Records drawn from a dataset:
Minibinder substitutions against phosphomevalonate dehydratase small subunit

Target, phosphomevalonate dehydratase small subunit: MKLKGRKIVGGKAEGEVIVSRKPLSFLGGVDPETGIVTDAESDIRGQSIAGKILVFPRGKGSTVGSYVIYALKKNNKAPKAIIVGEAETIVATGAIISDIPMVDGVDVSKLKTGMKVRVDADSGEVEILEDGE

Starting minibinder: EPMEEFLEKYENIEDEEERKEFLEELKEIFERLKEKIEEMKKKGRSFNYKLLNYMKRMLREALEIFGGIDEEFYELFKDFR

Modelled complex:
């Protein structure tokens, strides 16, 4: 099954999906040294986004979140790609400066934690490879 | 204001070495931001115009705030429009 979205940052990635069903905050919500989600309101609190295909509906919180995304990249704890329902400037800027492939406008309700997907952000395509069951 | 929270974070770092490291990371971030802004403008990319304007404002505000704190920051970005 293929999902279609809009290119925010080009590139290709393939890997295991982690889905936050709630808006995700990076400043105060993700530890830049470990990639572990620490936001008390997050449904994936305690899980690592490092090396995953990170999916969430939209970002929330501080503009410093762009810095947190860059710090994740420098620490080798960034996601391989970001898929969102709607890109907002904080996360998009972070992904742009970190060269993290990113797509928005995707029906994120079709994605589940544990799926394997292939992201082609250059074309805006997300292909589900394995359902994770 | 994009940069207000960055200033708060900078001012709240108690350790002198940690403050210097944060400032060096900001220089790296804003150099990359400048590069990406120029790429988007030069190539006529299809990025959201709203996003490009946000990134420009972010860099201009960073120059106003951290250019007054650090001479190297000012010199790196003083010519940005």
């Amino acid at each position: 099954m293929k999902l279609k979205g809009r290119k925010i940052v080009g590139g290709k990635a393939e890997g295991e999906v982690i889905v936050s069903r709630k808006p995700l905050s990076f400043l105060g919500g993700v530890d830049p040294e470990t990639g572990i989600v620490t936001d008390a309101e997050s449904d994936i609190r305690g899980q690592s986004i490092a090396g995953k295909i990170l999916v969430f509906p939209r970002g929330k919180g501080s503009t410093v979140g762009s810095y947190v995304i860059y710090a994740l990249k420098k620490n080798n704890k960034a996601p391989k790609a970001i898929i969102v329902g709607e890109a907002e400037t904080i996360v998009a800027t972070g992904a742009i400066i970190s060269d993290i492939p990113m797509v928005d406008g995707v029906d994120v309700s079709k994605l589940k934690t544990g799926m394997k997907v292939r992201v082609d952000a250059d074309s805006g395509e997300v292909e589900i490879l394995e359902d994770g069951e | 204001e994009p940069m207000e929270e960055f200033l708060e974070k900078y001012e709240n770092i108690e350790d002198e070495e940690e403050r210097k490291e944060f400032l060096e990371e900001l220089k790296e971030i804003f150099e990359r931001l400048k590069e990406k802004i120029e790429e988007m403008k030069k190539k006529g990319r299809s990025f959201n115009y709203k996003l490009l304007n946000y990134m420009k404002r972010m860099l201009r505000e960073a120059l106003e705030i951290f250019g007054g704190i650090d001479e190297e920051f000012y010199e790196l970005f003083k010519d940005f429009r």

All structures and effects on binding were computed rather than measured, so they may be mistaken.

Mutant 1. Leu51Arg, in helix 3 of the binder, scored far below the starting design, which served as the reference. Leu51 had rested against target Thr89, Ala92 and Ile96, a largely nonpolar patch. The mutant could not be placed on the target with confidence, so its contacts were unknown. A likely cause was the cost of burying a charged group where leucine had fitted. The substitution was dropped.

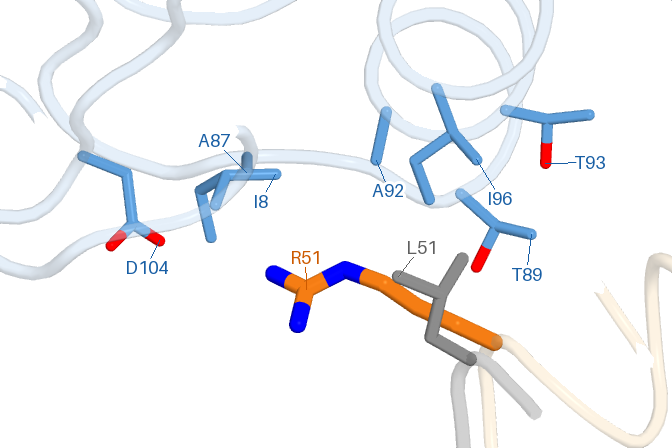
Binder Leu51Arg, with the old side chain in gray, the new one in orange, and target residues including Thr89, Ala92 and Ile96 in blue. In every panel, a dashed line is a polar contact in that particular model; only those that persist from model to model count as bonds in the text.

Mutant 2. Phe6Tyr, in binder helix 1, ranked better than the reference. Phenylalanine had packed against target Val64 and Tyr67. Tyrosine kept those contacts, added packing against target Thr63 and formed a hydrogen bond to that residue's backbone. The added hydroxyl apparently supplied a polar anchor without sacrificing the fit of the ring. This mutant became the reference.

(Work to complete):
I'd like the entries above repeated exactly, but without any of their pictures.

(Exercise result):
Minibinder substitutions against phosphomevalonate dehydratase small subunit

Target, phosphomevalonate dehydratase small subunit: MKLKGRKIVGGKAEGEVIVSRKPLSFLGGVDPETGIVTDAESDIRGQSIAGKILVFPRGKGSTVGSYVIYALKKNNKAPKAIIVGEAETIVATGAIISDIPMVDGVDVSKLKTGMKVRVDADSGEVEILEDGE

Starting minibinder: EPMEEFLEKYENIEDEEERKEFLEELKEIFERLKEKIEEMKKKGRSFNYKLLNYMKRMLREALEIFGGIDEEFYELFKDFR

Modelled complex:
């Protein structure tokens, strides 16, 4: 099954999906040294986004979140790609400066934690490879 | 204001070495931001115009705030429009 979205940052990635069903905050919500989600309101609190295909509906919180995304990249704890329902400037800027492939406008309700997907952000395509069951 | 929270974070770092490291990371971030802004403008990319304007404002505000704190920051970005 293929999902279609809009290119925010080009590139290709393939890997295991982690889905936050709630808006995700990076400043105060993700530890830049470990990639572990620490936001008390997050449904994936305690899980690592490092090396995953990170999916969430939209970002929330501080503009410093762009810095947190860059710090994740420098620490080798960034996601391989970001898929969102709607890109907002904080996360998009972070992904742009970190060269993290990113797509928005995707029906994120079709994605589940544990799926394997292939992201082609250059074309805006997300292909589900394995359902994770 | 994009940069207000960055200033708060900078001012709240108690350790002198940690403050210097944060400032060096900001220089790296804003150099990359400048590069990406120029790429988007030069190539006529299809990025959201709203996003490009946000990134420009972010860099201009960073120059106003951290250019007054650090001479190297000012010199790196003083010519940005």
């Amino acid at each position: 099954m293929k999902l279609k979205g809009r290119k925010i940052v080009g590139g290709k990635a393939e890997g295991e999906v982690i889905v936050s069903r709630k808006p995700l905050s990076f400043l105060g919500g993700v530890d830049p040294e470990t990639g572990i989600v620490t936001d008390a309101e997050s449904d994936i609190r305690g899980q690592s986004i490092a090396g995953k295909i990170l999916v969430f509906p939209r970002g929330k919180g501080s503009t410093v979140g762009s810095y947190v995304i860059y710090a994740l990249k420098k620490n080798n704890k960034a996601p391989k790609a970001i898929i969102v329902g709607e890109a907002e400037t904080i996360v998009a800027t972070g992904a742009i400066i970190s060269d993290i492939p990113m797509v928005d406008g995707v029906d994120v309700s079709k994605l589940k934690t544990g799926m394997k997907v292939r992201v082609d952000a250059d074309s805006g395509e997300v292909e589900i490879l394995e359902d994770g069951e | 204001e994009p940069m207000e929270e960055f200033l708060e974070k900078y001012e709240n770092i108690e350790d002198e070495e940690e403050r210097k490291e944060f400032l060096e990371e900001l220089k790296e971030i804003f150099e990359r931001l400048k590069e990406k802004i120029e790429e988007m403008k030069k190539k006529g990319r299809s990025f959201n115009y709203k996003l490009l304007n946000y990134m420009k404002r972010m860099l201009r505000e960073a120059l106003e705030i951290f250019g007054g704190i650090d001479e190297e920051f000012y010199e790196l970005f003083k010519d940005f429009r």

All structures and effects on binding were computed rather than measured, so they may be mistaken.

Mutant 1. Leu51Arg, in helix 3 of the binder, scored far below the starting design, which served as the reference. Leu51 had rested against target Thr89, Ala92 and Ile96, a largely nonpolar patch. The mutant could not be placed on the target with confidence, so its contacts were unknown. A likely cause was the cost of burying a charged group where leucine had fitted. The substitution was dropped.

Binder Leu51Arg, with the old side chain in gray, the new one in orange, and target residues including Thr89, Ala92 and Ile96 in blue. In every panel, a dashed line is a polar contact in that particular model; only those that persist from model to model count as bonds in the text.

Mutant 2. Phe6Tyr, in binder helix 1, ranked better than the reference. Phenylalanine had packed against target Val64 and Tyr67. Tyrosine kept those contacts, added packing against target Thr63 and formed a hydrogen bond to that residue's backbone. The added hydroxyl apparently supplied a polar anchor without sacrificing the fit of the ring. This mutant became the reference.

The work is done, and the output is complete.